**THE DATA**
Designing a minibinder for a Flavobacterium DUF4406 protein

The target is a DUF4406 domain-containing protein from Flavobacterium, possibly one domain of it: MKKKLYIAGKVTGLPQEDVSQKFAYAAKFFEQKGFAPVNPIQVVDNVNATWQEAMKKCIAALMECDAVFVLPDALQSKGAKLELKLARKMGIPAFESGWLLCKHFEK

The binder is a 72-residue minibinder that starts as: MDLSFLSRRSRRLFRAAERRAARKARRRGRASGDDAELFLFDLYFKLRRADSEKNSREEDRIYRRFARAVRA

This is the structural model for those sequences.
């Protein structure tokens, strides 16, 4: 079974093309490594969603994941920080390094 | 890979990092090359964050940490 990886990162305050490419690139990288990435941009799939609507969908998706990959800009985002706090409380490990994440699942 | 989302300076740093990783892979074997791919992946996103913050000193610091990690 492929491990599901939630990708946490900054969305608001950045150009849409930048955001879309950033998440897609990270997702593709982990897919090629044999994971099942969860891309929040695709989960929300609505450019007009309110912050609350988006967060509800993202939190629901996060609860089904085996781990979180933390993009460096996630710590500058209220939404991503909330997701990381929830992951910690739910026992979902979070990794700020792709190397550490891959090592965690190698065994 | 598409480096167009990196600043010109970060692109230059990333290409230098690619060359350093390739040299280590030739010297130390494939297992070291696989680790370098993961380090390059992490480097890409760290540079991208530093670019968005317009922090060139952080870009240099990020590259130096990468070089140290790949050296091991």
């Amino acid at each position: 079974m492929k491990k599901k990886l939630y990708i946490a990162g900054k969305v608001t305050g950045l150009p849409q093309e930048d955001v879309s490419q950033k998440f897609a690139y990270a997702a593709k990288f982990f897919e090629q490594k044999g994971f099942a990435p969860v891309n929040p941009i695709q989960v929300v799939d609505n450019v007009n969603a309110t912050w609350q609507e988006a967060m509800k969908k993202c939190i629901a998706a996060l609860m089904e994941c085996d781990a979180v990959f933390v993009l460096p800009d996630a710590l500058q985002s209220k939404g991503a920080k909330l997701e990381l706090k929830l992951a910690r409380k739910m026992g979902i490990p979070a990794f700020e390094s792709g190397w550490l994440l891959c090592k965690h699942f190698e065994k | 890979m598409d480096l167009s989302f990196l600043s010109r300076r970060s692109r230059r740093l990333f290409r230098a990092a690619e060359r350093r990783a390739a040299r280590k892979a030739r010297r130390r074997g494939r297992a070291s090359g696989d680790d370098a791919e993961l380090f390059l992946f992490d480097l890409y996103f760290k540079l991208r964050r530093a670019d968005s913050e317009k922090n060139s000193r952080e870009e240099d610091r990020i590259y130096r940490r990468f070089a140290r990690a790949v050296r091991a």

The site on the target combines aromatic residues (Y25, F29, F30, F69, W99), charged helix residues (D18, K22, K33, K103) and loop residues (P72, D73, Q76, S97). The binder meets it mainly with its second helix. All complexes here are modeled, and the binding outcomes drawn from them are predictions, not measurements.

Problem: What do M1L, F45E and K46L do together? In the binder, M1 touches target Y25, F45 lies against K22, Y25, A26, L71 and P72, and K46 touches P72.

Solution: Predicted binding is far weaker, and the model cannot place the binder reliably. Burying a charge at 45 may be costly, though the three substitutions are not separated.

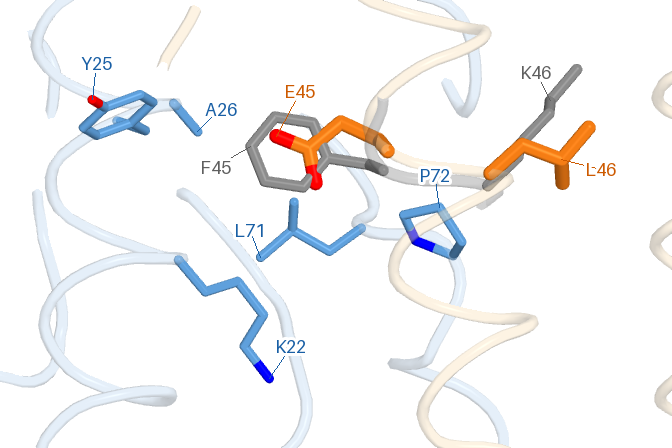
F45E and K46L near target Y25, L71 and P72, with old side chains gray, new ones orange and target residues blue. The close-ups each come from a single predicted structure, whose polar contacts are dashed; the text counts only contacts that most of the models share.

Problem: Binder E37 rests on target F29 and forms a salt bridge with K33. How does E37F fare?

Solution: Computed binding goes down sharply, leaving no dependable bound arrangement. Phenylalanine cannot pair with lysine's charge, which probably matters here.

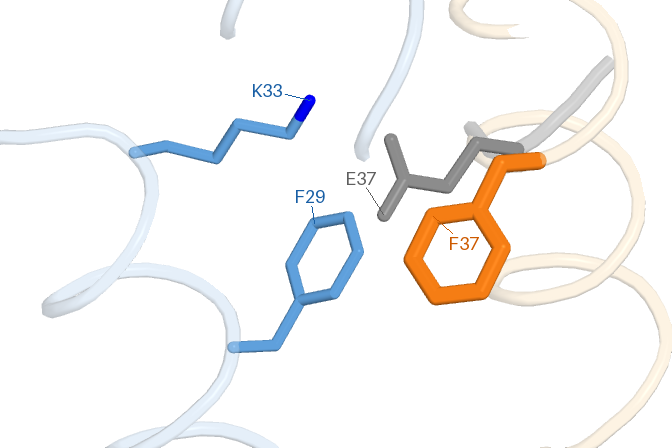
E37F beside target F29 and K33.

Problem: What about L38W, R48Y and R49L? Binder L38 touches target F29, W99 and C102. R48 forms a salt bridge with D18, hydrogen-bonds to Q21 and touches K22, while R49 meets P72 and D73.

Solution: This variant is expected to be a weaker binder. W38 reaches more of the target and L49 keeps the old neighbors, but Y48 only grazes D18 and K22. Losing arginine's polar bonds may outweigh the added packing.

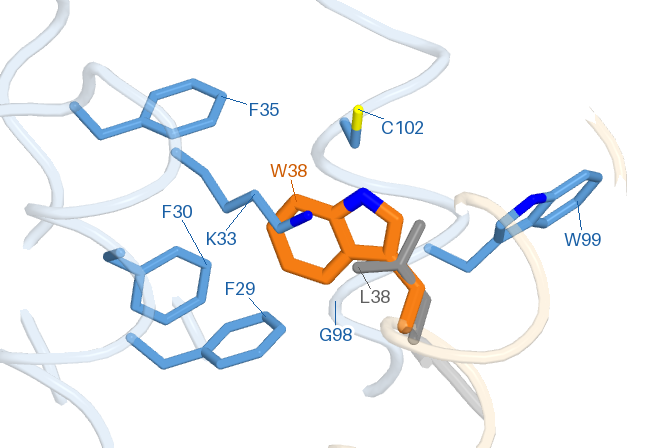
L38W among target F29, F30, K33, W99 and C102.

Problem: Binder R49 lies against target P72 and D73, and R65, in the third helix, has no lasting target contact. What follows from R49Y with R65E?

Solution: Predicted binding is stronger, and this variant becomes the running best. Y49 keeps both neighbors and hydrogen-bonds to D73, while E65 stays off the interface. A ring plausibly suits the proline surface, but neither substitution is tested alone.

**WHAT YOU ARE ASKED TO DO**
Say how many lines in the listing above include "touches". Give nothing but the number.

**SOLUTION BELOW**
2